No tenía herederos. Algún sobrino desconocido, hijo de algún hermano también desconocido en una ciudad desconocida... Eso era lo mismo que nada. Sobre todo, porque su entera fortuna estaba allí, en una caja de caudales llena de hojas secas y no en una cuenta bancaria, ni en un palacio lleno de riquezas acuñadas en dinero. Era, en fin, un pobre entre los más pobres... En resumen, él no tendría que preocuparse en dejar a nadie un testamento de su miseria. Cuando llegaran los días de nieve, cuando el viento frío abriera las ventanas de su cabaña y apagara su hoguera; cuando él, yerto, no pudiera andar para encender de nuevo el fuego, tendría al menos hojas para cubrirse el cuerpo. Que si bien una pequeña caja de caudales era un espacio muy reducido para almacenar gran número de ellas, estaba claro que, por lo menos, era éste un buen proyecto digno de faraones que preparan su alma para vivir en la eternidad.

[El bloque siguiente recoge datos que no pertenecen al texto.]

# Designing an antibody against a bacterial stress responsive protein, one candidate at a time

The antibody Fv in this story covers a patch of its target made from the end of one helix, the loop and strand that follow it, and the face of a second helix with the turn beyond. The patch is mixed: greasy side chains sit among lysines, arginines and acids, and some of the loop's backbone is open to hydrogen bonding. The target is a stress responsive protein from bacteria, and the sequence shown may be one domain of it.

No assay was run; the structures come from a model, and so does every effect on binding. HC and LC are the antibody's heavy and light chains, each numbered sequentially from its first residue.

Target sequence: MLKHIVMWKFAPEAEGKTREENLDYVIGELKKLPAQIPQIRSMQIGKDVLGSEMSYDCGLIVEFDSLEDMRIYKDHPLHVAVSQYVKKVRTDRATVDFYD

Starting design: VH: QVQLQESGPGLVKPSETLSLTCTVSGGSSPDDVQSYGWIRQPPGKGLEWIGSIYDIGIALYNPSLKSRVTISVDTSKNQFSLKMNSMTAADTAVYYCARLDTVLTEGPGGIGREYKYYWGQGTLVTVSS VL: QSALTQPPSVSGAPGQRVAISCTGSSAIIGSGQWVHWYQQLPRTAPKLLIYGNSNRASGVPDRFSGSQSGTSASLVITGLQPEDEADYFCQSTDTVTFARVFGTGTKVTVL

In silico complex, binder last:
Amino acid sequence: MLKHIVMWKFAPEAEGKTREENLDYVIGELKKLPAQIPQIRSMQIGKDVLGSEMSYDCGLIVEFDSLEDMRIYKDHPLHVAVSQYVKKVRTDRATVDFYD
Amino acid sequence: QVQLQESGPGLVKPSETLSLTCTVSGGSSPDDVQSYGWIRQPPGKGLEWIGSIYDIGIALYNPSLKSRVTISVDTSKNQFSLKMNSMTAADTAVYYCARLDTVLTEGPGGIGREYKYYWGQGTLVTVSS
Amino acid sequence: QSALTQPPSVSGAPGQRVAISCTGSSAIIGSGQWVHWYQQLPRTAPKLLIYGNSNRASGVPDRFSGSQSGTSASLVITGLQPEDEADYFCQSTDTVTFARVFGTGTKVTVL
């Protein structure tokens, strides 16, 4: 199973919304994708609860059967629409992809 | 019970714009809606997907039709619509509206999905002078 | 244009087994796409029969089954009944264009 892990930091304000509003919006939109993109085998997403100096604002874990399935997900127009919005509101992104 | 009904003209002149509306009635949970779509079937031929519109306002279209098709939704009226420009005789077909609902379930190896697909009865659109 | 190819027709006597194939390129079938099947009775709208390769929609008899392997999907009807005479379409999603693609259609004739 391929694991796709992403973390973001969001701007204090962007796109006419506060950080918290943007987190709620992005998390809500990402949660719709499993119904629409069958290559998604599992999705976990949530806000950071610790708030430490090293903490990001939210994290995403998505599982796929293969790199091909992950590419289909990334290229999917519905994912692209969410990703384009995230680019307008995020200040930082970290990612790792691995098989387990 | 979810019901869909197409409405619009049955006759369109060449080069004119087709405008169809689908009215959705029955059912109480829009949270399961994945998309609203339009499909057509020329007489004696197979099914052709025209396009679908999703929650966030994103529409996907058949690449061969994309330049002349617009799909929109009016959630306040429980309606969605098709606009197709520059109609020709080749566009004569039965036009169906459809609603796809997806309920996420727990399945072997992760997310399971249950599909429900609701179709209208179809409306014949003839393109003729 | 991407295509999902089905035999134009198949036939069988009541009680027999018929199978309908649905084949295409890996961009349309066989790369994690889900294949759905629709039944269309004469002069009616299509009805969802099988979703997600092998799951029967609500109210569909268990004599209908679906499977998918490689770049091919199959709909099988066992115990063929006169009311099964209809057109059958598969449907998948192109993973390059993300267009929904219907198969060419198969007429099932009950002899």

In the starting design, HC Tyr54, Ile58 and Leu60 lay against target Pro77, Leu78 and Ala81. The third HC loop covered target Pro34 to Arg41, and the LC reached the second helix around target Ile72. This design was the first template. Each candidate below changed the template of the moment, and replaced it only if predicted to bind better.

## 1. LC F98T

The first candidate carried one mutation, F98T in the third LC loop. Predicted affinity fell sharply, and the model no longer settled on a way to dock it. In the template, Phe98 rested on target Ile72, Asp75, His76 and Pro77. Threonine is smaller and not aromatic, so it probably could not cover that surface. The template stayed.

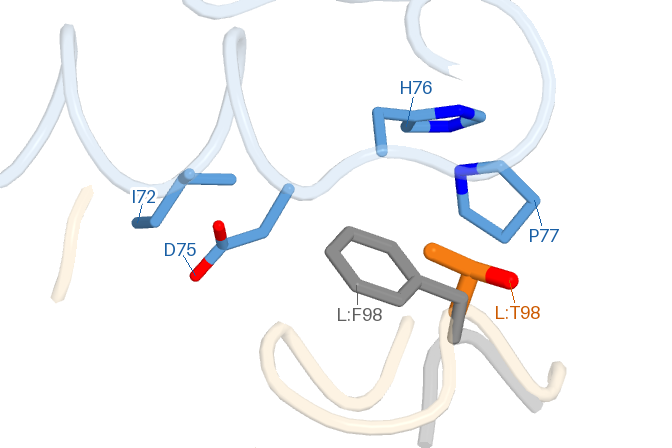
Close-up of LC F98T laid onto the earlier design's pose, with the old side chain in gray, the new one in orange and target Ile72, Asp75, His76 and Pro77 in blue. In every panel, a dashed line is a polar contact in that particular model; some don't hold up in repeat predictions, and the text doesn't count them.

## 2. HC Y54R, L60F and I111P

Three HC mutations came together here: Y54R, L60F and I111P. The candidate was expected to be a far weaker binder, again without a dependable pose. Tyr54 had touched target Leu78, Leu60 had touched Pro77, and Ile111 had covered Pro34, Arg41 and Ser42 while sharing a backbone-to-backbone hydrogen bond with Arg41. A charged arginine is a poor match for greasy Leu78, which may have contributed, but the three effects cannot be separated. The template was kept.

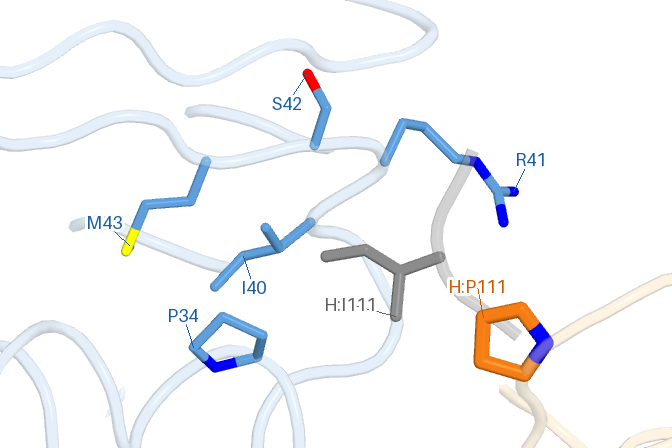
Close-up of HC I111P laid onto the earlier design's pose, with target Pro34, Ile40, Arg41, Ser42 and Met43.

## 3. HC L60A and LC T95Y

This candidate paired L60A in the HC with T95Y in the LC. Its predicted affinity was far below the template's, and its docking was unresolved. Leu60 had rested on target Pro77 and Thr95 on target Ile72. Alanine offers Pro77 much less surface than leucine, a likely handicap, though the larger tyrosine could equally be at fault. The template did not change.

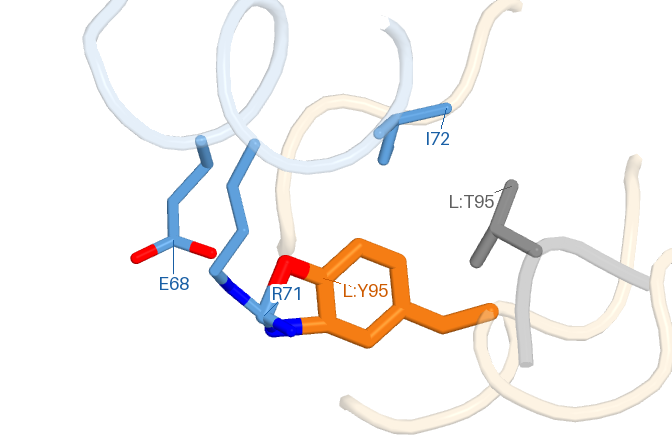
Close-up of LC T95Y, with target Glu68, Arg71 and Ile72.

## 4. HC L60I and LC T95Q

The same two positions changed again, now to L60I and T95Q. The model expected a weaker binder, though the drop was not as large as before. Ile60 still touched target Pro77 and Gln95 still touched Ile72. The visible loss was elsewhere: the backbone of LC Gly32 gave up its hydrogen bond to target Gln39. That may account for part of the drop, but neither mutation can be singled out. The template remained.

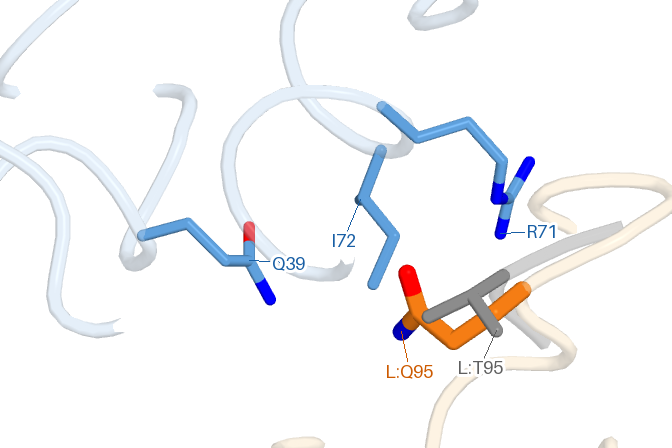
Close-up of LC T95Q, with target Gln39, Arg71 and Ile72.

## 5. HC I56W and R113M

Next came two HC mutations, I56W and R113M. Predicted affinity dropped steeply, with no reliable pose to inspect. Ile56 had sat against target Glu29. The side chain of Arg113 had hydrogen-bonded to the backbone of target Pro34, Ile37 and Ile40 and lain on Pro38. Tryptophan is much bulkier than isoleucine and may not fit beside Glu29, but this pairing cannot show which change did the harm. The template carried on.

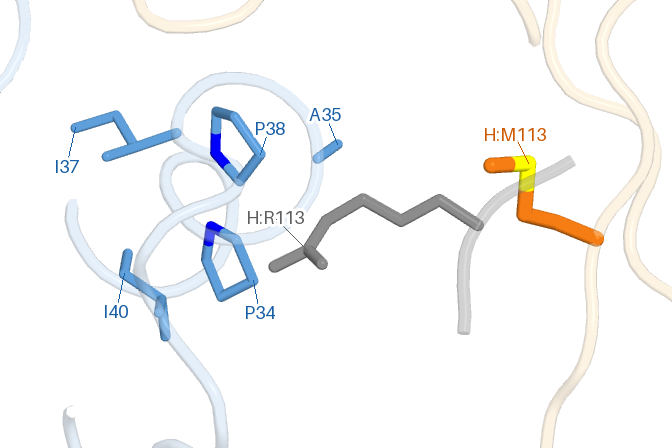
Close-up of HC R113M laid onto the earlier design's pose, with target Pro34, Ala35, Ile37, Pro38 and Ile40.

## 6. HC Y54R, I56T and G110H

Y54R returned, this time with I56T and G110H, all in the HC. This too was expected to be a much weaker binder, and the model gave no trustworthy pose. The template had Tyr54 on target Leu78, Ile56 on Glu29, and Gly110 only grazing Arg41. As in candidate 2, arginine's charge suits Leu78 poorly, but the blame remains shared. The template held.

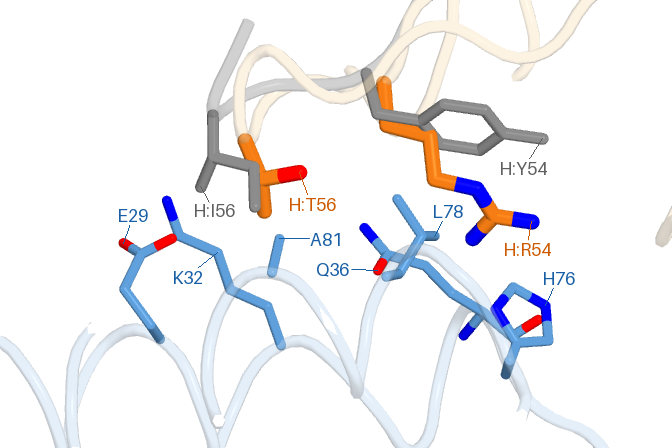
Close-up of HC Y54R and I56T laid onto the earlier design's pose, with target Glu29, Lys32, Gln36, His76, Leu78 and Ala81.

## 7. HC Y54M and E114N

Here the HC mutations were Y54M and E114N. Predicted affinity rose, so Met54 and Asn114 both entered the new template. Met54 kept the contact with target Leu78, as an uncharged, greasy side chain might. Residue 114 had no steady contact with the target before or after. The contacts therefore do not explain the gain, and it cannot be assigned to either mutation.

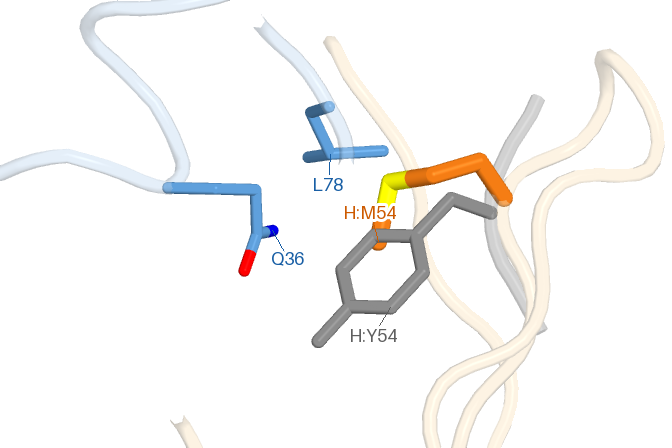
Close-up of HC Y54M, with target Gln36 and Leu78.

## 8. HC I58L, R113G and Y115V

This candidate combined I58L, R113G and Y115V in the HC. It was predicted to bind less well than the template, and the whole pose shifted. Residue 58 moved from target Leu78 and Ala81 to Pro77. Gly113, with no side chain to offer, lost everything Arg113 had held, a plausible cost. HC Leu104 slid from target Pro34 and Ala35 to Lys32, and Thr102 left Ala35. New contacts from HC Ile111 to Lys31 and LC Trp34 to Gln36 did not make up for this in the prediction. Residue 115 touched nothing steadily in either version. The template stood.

Y nada más que contar. En realidad, no sé cuándo pudo haber sido escrita esta fugaz historia de amor que no habla de pasiones ni de idilios, pero que deja un mensaje extraordinario a todo buen observador:

Caminemos y entremos en el bosque que nos crece por dentro. Hallaremos un tesoro escondido en una caja olvidada por la gente. Tal vez, ello será suficiente para descubrir cuánto vale la vida cuando la muerte, implacable pero condescendiente, deja vivas hojas secas en la leyenda de cualquier viejo leñador.